Single by The Blue Hearts

from the album Bust Waste Hip
- A-side: "Kubitsuri-dai Kara"
- B-side: "Cinderella (From the Ashes)"
- Released: April 10, 1991
- Recorded: Avaco Creative Studio
- Genre: Rock
- Length: 7m26s
- Label: East West Japan
- Songwriter(s): Hiroto Kōmoto
- Producer(s): The Blue Hearts

The Blue Hearts singles chronology
| "Jōnetsu no Bara" (1990) | "Kubitsuri-dai Kara" (1991) | "Ano Ko ni Touch" (1991) |

= Kubitsuri-dai Kara =

"Kubitsuri-dai Kara" (首つり台から, From the Hangman's Block) was the tenth single by the Japanese rock band The Blue Hearts and reached #13 on the Oricon charts in 1991.

==Details==
"Kubitsuri-dai Kara" was released as part of The Blue Hearts' fourth album, Bust Waste Hip, which had been released during the previous year on September 10, 1990, though the arrangement of the song is slightly different.

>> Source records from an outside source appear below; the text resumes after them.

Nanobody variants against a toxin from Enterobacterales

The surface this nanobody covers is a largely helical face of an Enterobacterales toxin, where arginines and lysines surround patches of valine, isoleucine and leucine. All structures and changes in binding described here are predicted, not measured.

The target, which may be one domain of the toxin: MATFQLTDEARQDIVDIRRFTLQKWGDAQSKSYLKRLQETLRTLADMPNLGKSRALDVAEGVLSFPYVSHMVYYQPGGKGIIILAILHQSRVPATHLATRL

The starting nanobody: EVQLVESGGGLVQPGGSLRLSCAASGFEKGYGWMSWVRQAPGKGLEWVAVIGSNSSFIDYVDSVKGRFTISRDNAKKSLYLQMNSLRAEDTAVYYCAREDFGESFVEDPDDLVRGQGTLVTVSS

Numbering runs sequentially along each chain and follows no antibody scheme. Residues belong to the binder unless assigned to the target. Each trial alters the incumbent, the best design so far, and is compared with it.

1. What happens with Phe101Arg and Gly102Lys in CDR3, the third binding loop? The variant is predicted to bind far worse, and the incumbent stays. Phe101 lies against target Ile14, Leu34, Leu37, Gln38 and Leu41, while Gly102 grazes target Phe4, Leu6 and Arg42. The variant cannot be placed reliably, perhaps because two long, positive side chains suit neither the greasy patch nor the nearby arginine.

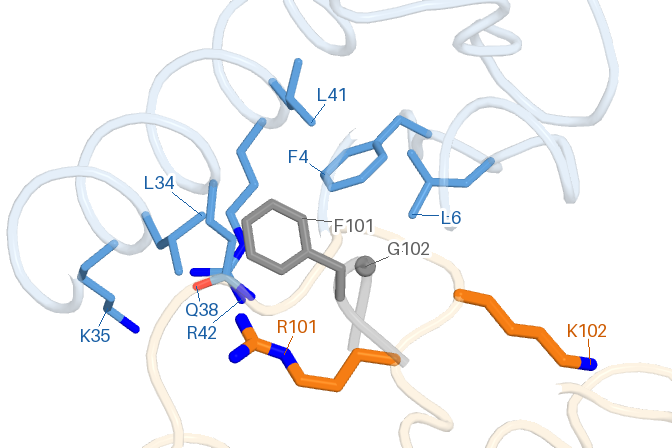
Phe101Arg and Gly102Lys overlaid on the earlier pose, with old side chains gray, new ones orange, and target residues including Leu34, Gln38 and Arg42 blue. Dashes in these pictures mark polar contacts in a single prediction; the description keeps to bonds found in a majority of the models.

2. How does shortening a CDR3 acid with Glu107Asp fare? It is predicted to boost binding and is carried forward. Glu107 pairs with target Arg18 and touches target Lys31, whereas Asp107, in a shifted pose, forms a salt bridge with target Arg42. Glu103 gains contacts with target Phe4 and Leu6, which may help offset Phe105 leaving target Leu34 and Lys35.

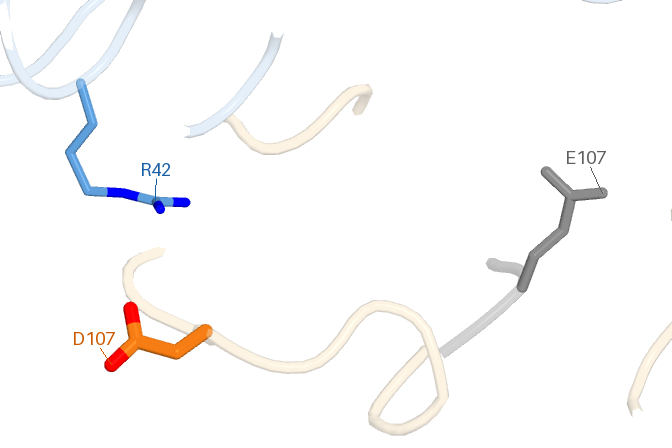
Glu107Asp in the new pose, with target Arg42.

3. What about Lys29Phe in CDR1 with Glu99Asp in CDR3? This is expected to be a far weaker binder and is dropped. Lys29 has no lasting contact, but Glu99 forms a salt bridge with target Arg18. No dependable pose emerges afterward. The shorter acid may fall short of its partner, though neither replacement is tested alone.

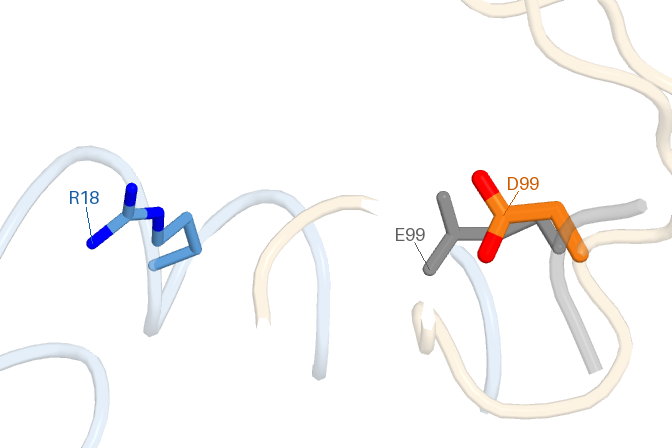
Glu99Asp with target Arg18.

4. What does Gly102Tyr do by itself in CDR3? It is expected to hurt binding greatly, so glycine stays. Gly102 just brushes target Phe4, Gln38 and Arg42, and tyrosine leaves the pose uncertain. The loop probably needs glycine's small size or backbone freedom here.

"Cinderella (From the Ashes)" (シンデレラ（灰の中から） Shinderera (Hai no Naka Kara)) was written by Junnosuke Kawaguchi, the band's bassist. Though the band's vocalist, Hiroto Kōmoto, sings most of the lyrics, Kawaguchi sings during the slow tempo. This song was featured in Noriyuki Higashiyama's 1991 film, Maji! (本気！ Really!).